Benzoyl peroxide causes red and scaly skin irritation in a small number of people, which goes away as soon as you stop using the product. Keep in mind that benzoyl peroxide is a bleach, so do not let products containing benzoyl peroxide come into contact with fabrics, leaving unsightly white spots on colored clothes, shirts, towels, and carpets.
Reduce the oil
You cannot stop your oil glands from producing oil (unless you mess with your hormones or metabolism in ways you shouldn't). Even isotretinoin (Accutane, see below) only slows down oil glands for a while; they come back to life later.
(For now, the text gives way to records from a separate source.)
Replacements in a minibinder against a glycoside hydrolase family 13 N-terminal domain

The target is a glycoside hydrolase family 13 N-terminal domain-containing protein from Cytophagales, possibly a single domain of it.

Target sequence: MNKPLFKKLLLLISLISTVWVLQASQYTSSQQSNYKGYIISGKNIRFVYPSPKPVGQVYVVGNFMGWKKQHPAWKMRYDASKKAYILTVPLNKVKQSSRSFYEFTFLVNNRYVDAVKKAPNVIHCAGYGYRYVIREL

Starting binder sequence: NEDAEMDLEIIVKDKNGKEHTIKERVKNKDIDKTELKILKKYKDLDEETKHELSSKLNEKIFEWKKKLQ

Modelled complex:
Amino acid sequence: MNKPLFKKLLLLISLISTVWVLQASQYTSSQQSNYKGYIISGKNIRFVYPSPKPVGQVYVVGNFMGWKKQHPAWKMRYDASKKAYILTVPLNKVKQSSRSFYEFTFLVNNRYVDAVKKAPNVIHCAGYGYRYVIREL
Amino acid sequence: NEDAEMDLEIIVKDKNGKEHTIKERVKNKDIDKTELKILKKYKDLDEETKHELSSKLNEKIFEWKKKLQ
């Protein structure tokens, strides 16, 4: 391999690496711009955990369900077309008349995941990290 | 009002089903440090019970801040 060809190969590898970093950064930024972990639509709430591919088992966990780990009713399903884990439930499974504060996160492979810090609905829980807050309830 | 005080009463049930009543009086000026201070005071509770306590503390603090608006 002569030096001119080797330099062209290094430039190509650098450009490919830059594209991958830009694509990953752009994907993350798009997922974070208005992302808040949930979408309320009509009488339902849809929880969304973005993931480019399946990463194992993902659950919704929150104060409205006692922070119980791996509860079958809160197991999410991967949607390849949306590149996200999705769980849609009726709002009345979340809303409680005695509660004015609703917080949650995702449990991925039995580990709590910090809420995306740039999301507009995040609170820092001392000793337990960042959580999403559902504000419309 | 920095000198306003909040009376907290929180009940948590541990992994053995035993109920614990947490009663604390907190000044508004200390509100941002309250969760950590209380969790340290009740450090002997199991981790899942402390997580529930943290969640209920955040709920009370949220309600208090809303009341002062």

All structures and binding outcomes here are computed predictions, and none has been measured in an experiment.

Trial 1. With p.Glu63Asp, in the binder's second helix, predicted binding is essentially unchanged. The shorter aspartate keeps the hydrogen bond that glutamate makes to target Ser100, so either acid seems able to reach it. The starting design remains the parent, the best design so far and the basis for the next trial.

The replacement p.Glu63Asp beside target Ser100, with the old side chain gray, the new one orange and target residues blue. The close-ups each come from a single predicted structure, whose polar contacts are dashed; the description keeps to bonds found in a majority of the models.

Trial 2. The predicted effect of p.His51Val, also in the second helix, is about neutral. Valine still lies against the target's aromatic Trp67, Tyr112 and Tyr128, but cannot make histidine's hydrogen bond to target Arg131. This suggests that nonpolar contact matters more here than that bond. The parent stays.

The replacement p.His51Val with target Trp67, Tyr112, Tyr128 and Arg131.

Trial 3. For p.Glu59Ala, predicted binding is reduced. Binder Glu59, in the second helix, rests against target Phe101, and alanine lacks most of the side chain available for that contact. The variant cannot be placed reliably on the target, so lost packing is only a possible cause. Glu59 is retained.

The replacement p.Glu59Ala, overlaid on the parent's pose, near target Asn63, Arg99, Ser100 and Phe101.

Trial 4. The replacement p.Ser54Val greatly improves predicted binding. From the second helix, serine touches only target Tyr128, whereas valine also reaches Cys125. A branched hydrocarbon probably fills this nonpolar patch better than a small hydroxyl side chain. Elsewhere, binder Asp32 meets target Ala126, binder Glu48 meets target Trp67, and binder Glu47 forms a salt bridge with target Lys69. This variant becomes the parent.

What you can do is to get rid of oil on the surface of the skin and reduce the embarrassing shine.
Learn more about: Retin-A
- Use a gentle astringent/toner to wipe away oil. (There are many brands available in pharmacies, as well as from manufacturers of cosmetic lines.)
- Products containing glycolic acid or one of the other alpha hydroxy acids are also mildly helpful in clearing the skin by causing the superficial layer of the skin to peel (exfoliate).
- Masks containing sulfur and other ingredients draw out facial oil.
- Antibacterial pads containing benzoyl peroxide have the additional benefit of helping you wipe away oil.
What are other things you can do for acne? Are there any home remedies for acne?
- Cosmetics: Don't be afraid to hide blemishes with flesh-tinted cover-ups or even foundation, as long at it is water-based (which makes it noncomedogenic). There are many quality products available.
- Facials: While not absolutely essential, steaming and "deep-cleaning" pores is useful, both alone and in addition to medical treatment, especially for people with "whiteheads" or "blackheads." Having these pores unclogged by a professional also reduces the temptation to do it yourself.
- Pore strips: Pharmacies now carry, under a variety of brand names, strips which you put on your nose, forehead, chin, etc., to "pull out" oil from your pores. These are, in effect, a do-it-yourself facial. They are inexpensive, safe, and work reasonably well if used properly.
- Toothpaste? One popular home remedy is to put toothpaste on zits. There is no medical basis for this. Ditto for vinegar.